◆ Task prompt
A complete response lists each line of the data below that includes the word "sequence".

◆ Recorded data
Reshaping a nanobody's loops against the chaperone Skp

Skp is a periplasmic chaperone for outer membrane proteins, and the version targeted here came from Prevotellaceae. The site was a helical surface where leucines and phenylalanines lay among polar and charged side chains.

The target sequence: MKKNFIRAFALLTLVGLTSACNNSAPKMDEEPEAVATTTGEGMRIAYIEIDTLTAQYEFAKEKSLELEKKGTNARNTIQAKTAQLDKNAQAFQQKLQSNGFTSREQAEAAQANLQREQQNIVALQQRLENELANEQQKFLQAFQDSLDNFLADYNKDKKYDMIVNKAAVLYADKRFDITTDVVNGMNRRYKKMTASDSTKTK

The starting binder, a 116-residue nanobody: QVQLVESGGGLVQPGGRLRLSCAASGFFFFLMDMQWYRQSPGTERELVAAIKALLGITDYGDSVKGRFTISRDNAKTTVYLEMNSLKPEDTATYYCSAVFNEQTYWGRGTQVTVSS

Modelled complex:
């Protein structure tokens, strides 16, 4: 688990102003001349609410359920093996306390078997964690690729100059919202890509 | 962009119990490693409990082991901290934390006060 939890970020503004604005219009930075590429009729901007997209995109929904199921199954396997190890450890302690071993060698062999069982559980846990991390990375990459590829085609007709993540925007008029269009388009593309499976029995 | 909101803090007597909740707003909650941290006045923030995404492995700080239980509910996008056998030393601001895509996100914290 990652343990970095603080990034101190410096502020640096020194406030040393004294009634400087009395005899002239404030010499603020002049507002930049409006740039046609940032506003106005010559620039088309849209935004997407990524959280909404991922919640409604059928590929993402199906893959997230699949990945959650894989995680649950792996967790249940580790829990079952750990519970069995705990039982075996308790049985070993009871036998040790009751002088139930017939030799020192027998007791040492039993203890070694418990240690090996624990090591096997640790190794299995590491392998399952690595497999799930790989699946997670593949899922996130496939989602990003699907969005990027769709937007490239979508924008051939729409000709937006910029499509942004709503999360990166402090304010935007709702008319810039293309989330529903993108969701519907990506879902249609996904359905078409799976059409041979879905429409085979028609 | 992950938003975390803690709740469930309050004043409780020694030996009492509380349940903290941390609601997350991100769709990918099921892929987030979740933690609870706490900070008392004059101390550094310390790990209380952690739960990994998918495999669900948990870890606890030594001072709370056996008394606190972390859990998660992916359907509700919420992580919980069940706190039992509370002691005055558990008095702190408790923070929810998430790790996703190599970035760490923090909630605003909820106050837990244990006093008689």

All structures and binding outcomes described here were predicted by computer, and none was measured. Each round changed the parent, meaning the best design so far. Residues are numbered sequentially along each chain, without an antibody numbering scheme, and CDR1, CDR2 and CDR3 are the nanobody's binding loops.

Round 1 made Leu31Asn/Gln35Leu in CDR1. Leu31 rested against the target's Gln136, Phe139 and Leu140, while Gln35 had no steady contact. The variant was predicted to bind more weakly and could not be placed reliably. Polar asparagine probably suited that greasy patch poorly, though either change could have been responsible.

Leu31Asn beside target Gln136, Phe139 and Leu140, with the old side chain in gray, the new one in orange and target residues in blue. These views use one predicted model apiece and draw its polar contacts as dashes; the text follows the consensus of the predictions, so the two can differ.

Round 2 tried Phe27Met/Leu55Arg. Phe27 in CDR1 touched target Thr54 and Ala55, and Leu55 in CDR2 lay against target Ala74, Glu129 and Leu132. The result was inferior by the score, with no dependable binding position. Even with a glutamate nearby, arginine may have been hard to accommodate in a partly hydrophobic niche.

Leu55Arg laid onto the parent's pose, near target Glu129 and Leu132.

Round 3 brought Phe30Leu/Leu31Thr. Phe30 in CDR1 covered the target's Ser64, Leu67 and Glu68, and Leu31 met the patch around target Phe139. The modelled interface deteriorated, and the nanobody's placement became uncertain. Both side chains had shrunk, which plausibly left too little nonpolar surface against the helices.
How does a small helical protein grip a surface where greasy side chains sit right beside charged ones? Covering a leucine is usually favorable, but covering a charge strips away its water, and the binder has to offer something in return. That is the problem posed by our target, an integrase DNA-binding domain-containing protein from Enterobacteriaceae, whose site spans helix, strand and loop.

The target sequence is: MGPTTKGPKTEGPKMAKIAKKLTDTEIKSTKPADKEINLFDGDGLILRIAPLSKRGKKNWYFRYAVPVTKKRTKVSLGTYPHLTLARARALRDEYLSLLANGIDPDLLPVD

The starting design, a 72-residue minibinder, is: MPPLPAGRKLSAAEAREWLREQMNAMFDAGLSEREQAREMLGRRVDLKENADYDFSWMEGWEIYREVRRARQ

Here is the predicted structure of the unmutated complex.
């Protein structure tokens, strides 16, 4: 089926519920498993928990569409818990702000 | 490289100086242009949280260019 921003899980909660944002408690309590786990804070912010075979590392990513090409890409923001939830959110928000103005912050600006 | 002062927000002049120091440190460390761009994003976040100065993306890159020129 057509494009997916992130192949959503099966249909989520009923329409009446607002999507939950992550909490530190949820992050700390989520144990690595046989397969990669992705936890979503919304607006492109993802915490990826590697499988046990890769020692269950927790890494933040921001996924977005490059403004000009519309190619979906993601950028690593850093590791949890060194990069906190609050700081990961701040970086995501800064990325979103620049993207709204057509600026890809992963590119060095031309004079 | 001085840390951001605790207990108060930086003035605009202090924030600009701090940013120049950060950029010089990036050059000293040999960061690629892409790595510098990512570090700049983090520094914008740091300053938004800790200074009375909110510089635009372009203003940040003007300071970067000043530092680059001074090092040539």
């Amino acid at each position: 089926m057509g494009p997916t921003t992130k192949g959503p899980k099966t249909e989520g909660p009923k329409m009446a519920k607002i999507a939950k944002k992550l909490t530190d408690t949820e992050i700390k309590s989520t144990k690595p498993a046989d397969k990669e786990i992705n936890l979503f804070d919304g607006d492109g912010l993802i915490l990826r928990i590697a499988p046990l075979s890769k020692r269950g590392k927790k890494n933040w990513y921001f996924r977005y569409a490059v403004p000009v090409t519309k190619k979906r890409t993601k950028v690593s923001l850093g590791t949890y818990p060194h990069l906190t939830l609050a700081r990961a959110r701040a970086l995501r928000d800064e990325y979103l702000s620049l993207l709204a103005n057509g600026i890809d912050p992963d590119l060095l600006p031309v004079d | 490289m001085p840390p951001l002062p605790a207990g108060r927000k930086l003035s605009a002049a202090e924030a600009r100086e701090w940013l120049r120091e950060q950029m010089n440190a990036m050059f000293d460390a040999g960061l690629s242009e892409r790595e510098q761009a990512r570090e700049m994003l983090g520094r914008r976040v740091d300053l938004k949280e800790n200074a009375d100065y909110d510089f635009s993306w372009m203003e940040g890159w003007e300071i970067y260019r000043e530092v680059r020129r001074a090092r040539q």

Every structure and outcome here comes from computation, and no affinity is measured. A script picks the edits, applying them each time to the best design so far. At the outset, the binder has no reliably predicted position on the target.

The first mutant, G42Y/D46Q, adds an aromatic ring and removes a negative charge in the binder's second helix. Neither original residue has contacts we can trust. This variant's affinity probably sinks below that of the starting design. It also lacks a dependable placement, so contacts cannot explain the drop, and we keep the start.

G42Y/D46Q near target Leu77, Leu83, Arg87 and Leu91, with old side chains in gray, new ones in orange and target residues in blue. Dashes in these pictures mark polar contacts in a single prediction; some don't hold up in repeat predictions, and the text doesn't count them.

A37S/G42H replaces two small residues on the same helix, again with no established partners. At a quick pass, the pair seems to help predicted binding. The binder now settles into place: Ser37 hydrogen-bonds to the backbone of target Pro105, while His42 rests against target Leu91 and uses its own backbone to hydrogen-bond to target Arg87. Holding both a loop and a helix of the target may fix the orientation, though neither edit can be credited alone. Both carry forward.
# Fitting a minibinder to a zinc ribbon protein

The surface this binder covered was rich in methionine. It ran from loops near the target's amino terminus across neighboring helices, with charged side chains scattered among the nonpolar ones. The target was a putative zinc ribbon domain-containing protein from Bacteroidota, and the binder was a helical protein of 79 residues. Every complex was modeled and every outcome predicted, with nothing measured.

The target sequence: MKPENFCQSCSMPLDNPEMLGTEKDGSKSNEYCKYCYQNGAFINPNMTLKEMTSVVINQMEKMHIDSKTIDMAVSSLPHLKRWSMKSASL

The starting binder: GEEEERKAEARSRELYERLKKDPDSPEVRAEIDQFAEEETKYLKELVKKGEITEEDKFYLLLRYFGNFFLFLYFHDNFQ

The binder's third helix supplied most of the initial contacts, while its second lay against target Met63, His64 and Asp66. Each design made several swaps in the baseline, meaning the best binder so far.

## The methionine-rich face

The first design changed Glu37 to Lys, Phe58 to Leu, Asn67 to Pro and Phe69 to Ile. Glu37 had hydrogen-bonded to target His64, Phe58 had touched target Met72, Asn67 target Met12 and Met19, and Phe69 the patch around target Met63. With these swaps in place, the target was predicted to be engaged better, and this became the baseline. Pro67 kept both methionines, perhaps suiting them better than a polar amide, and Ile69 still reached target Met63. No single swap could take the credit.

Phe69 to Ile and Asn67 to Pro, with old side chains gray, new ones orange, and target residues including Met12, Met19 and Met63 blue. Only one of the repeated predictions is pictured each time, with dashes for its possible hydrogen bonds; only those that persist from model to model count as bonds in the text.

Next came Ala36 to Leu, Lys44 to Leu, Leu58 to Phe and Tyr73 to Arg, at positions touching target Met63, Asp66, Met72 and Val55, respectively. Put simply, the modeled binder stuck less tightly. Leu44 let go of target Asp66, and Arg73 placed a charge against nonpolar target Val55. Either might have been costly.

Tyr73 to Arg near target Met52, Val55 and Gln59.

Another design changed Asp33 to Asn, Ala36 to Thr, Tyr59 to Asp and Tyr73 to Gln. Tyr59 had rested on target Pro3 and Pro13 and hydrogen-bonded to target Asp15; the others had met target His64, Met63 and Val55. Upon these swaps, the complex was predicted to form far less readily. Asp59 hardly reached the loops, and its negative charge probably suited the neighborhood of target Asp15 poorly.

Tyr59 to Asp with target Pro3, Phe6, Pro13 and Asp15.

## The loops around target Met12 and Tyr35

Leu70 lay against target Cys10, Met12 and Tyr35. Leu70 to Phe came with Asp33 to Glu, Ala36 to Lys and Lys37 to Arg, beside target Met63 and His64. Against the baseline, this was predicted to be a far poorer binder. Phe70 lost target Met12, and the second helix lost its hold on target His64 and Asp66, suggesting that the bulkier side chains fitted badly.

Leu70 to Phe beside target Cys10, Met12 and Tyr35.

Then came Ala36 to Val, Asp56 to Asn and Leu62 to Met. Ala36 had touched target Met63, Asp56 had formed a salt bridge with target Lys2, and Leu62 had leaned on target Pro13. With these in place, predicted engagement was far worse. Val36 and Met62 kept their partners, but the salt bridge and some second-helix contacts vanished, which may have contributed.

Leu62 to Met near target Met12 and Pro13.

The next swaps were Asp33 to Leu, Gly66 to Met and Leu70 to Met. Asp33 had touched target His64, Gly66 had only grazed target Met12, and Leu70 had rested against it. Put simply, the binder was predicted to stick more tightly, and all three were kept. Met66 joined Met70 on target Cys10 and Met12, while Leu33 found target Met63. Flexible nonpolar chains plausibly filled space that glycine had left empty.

◆ Exercise answer
The target sequence: MKKNFIRAFALLTLVGLTSACNNSAPKMDEEPEAVATTTGEGMRIAYIEIDTLTAQYEFAKEKSLELEKKGTNARNTIQAKTAQLDKNAQAFQQKLQSNGFTSREQAEAAQANLQREQQNIVALQQRLENELANEQQKFLQAFQDSLDNFLADYNKDKKYDMIVNKAAVLYADKRFDITTDVVNGMNRRYKKMTASDSTKTK
The target sequence is: MGPTTKGPKTEGPKMAKIAKKLTDTEIKSTKPADKEINLFDGDGLILRIAPLSKRGKKNWYFRYAVPVTKKRTKVSLGTYPHLTLARARALRDEYLSLLANGIDPDLLPVD
The target sequence: MKPENFCQSCSMPLDNPEMLGTEKDGSKSNEYCKYCYQNGAFINPNMTLKEMTSVVINQMEKMHIDSKTIDMAVSSLPHLKRWSMKSASL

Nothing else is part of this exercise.